EXERCISE BRIEF - Exactly the lines below from the line with "L15Y among target" through the line with "I16M against target Met144." must make up the answer, both ends included and pictures left out.

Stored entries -
<<<<
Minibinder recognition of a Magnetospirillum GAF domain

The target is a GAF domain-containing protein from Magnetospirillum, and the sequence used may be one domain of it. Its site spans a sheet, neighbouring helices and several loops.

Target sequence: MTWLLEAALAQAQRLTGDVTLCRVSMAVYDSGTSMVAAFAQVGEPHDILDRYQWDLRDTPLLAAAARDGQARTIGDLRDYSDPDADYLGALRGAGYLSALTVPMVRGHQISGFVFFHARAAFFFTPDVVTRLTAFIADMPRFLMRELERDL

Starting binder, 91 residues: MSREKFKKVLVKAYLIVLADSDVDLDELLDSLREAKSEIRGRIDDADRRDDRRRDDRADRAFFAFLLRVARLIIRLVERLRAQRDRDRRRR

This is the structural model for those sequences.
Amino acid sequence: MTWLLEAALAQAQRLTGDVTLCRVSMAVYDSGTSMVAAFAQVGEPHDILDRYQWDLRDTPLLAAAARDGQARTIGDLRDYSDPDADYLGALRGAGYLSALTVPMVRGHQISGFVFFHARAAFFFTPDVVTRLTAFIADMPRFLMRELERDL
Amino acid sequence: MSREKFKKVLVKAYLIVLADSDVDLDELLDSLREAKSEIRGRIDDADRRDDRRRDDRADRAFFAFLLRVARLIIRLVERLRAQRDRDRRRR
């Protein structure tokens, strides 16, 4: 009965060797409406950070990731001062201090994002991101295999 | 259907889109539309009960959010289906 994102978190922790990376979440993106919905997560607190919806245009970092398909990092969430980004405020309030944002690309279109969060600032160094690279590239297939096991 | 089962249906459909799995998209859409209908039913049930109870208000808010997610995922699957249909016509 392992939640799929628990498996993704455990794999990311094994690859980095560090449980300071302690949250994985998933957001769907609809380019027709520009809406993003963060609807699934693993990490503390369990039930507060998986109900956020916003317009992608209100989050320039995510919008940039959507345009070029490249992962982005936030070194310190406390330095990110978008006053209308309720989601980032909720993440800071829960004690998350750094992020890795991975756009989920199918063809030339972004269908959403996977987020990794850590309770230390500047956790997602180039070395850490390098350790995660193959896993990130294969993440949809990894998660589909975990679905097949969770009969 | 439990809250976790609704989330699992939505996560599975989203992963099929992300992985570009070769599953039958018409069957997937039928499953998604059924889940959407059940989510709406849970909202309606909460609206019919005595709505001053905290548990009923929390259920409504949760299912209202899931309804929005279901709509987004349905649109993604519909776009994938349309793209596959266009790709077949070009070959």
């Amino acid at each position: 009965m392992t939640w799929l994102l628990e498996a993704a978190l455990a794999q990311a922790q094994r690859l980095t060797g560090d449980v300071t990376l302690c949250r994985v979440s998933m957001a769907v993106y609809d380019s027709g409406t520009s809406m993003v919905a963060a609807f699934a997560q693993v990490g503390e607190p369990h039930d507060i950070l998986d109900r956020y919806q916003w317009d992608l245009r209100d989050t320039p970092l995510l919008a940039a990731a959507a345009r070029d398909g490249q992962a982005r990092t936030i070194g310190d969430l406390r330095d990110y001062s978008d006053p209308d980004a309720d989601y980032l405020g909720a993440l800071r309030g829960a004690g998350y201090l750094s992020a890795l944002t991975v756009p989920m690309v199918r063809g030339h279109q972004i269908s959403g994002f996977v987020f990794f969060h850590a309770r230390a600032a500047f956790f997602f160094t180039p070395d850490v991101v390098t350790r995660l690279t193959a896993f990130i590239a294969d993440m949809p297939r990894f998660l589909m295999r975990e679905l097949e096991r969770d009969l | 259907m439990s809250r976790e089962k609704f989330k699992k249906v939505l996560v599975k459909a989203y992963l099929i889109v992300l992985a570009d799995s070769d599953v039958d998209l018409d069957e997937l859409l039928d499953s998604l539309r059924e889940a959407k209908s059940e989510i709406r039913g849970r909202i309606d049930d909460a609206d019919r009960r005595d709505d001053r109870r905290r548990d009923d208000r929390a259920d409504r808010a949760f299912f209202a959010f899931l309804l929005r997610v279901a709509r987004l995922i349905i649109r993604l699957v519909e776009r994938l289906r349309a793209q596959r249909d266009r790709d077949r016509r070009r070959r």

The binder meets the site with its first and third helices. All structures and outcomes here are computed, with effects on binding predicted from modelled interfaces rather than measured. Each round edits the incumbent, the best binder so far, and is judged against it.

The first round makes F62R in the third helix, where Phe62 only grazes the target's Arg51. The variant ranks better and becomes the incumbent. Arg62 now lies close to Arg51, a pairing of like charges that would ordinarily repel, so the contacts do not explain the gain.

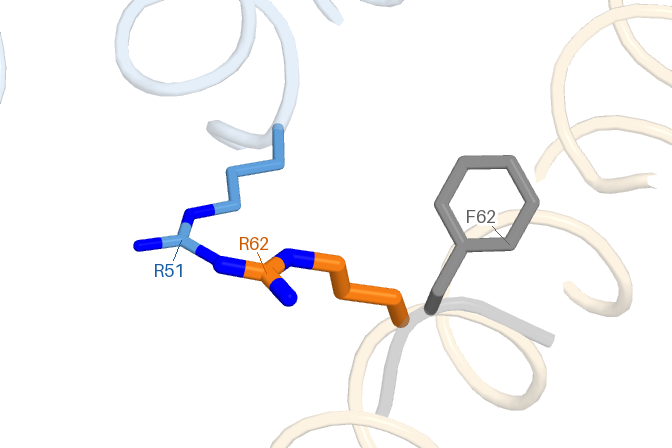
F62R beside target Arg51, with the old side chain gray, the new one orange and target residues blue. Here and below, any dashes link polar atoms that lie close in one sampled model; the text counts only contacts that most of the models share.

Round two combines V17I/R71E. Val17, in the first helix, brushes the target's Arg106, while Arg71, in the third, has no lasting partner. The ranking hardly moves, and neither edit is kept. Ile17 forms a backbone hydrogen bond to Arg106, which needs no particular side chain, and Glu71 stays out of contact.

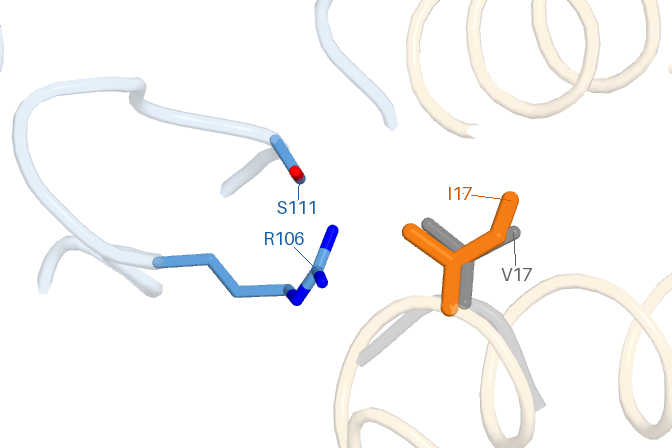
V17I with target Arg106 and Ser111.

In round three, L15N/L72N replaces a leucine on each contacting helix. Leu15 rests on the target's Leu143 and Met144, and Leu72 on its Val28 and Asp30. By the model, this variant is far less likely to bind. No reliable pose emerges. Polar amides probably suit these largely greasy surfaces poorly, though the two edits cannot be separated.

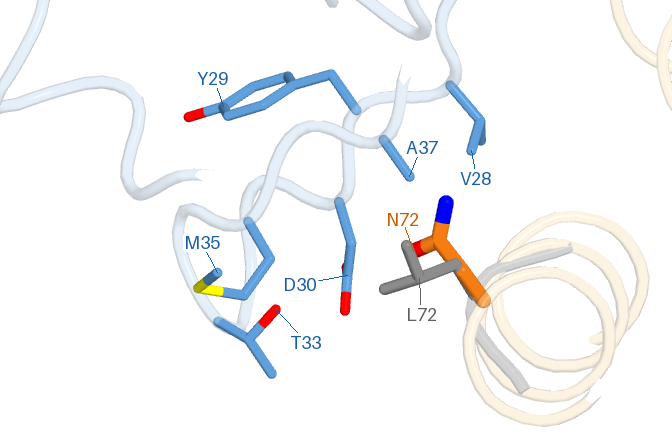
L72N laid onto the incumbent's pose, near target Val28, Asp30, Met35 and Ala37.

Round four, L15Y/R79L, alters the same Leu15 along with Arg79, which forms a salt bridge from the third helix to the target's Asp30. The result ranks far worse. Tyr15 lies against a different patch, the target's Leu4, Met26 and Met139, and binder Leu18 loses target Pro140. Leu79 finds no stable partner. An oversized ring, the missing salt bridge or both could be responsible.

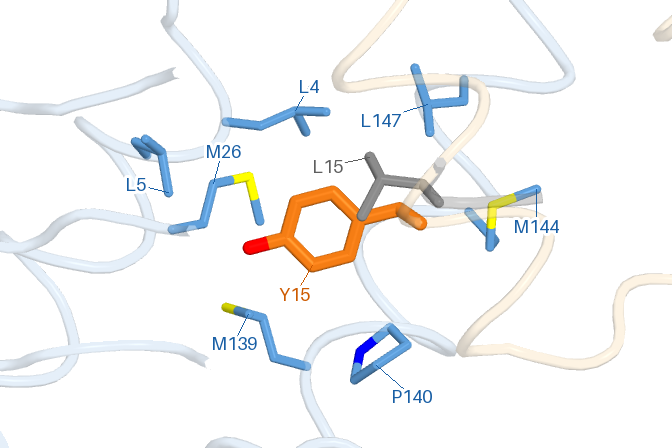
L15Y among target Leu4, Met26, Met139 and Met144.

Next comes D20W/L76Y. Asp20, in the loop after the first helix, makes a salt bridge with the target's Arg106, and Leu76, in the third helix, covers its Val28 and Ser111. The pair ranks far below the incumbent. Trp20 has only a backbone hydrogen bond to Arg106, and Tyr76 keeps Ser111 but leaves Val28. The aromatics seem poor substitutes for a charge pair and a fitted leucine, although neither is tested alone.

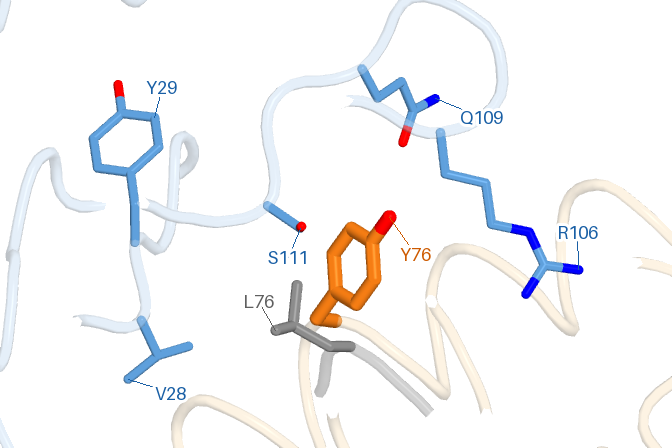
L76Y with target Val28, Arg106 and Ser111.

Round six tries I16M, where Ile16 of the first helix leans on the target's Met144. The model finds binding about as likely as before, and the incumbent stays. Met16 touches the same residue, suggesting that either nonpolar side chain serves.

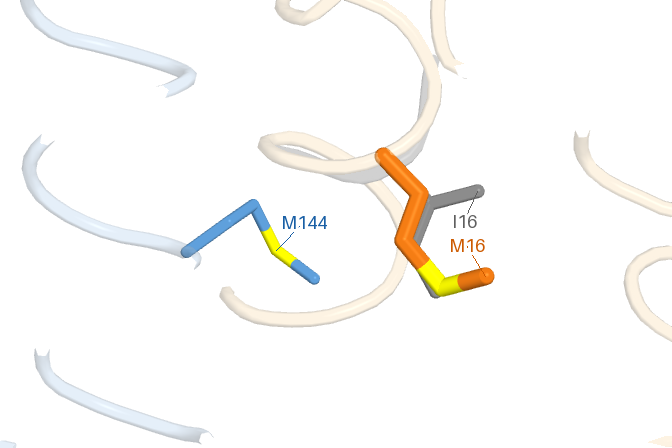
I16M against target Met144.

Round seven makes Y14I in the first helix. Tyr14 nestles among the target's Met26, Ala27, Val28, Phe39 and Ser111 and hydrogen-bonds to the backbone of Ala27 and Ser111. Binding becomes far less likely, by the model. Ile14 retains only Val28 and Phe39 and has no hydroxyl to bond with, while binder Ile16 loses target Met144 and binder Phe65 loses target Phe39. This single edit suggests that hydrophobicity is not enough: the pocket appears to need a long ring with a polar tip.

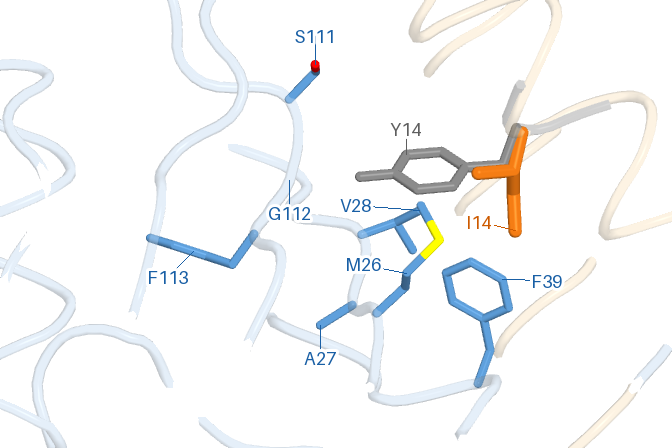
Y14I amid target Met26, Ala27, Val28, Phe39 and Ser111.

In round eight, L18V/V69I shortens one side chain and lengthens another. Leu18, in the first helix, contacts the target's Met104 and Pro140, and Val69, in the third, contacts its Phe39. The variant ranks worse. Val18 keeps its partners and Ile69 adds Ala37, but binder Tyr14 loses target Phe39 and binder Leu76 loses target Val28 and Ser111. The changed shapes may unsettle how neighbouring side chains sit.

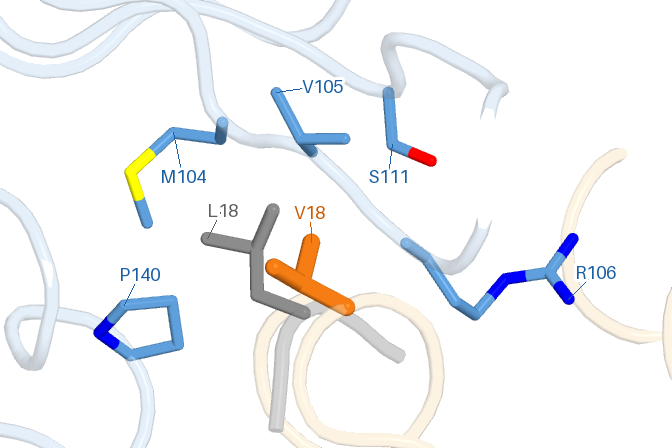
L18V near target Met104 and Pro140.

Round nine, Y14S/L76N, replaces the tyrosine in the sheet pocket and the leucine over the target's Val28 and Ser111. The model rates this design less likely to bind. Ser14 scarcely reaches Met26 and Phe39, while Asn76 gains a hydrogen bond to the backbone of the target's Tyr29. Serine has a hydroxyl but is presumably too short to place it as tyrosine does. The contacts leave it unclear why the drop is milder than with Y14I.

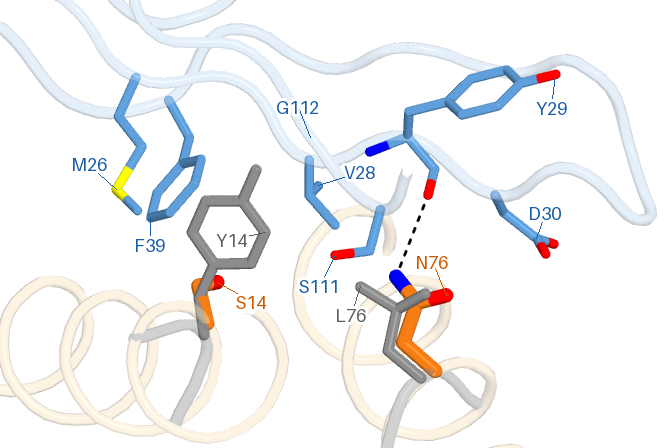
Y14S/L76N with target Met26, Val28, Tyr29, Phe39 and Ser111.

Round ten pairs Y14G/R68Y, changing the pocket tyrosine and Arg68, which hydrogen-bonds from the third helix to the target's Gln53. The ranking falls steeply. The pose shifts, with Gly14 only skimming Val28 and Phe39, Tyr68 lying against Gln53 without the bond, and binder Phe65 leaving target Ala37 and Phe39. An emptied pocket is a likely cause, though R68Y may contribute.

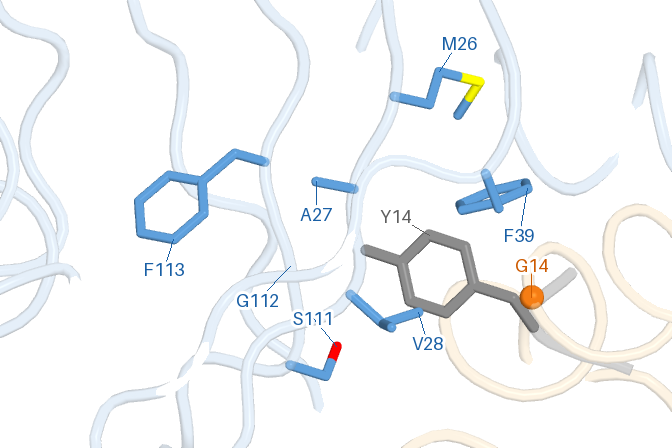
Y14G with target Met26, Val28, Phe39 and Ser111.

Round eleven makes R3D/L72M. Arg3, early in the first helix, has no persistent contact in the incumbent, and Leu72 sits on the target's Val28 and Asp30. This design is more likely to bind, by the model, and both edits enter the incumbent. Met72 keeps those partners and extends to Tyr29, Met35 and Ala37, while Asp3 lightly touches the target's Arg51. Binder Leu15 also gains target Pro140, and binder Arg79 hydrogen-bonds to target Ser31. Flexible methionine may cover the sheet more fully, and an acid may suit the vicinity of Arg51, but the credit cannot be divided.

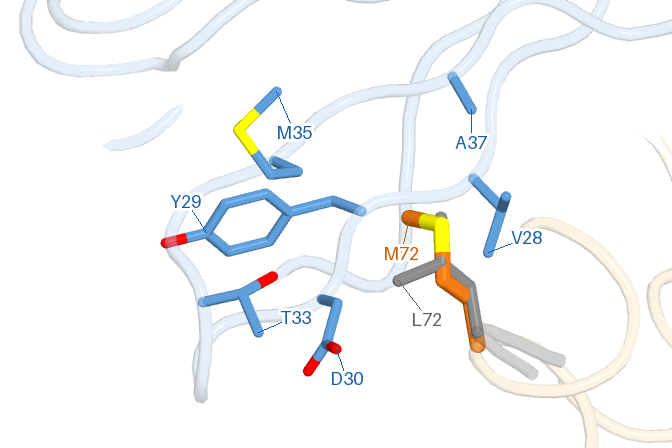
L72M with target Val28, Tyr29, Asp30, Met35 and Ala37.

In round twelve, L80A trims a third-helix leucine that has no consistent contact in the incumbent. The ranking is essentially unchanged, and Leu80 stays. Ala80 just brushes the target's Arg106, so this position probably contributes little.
>>>>
OUTPUT OF THE TASK -
L15Y among target Leu4, Met26, Met139 and Met144.

Next comes D20W/L76Y. Asp20, in the loop after the first helix, makes a salt bridge with the target's Arg106, and Leu76, in the third helix, covers its Val28 and Ser111. The pair ranks far below the incumbent. Trp20 has only a backbone hydrogen bond to Arg106, and Tyr76 keeps Ser111 but leaves Val28. The aromatics seem poor substitutes for a charge pair and a fitted leucine, although neither is tested alone.

L76Y with target Val28, Arg106 and Ser111.

Round six tries I16M, where Ile16 of the first helix leans on the target's Met144. The model finds binding about as likely as before, and the incumbent stays. Met16 touches the same residue, suggesting that either nonpolar side chain serves.

I16M against target Met144.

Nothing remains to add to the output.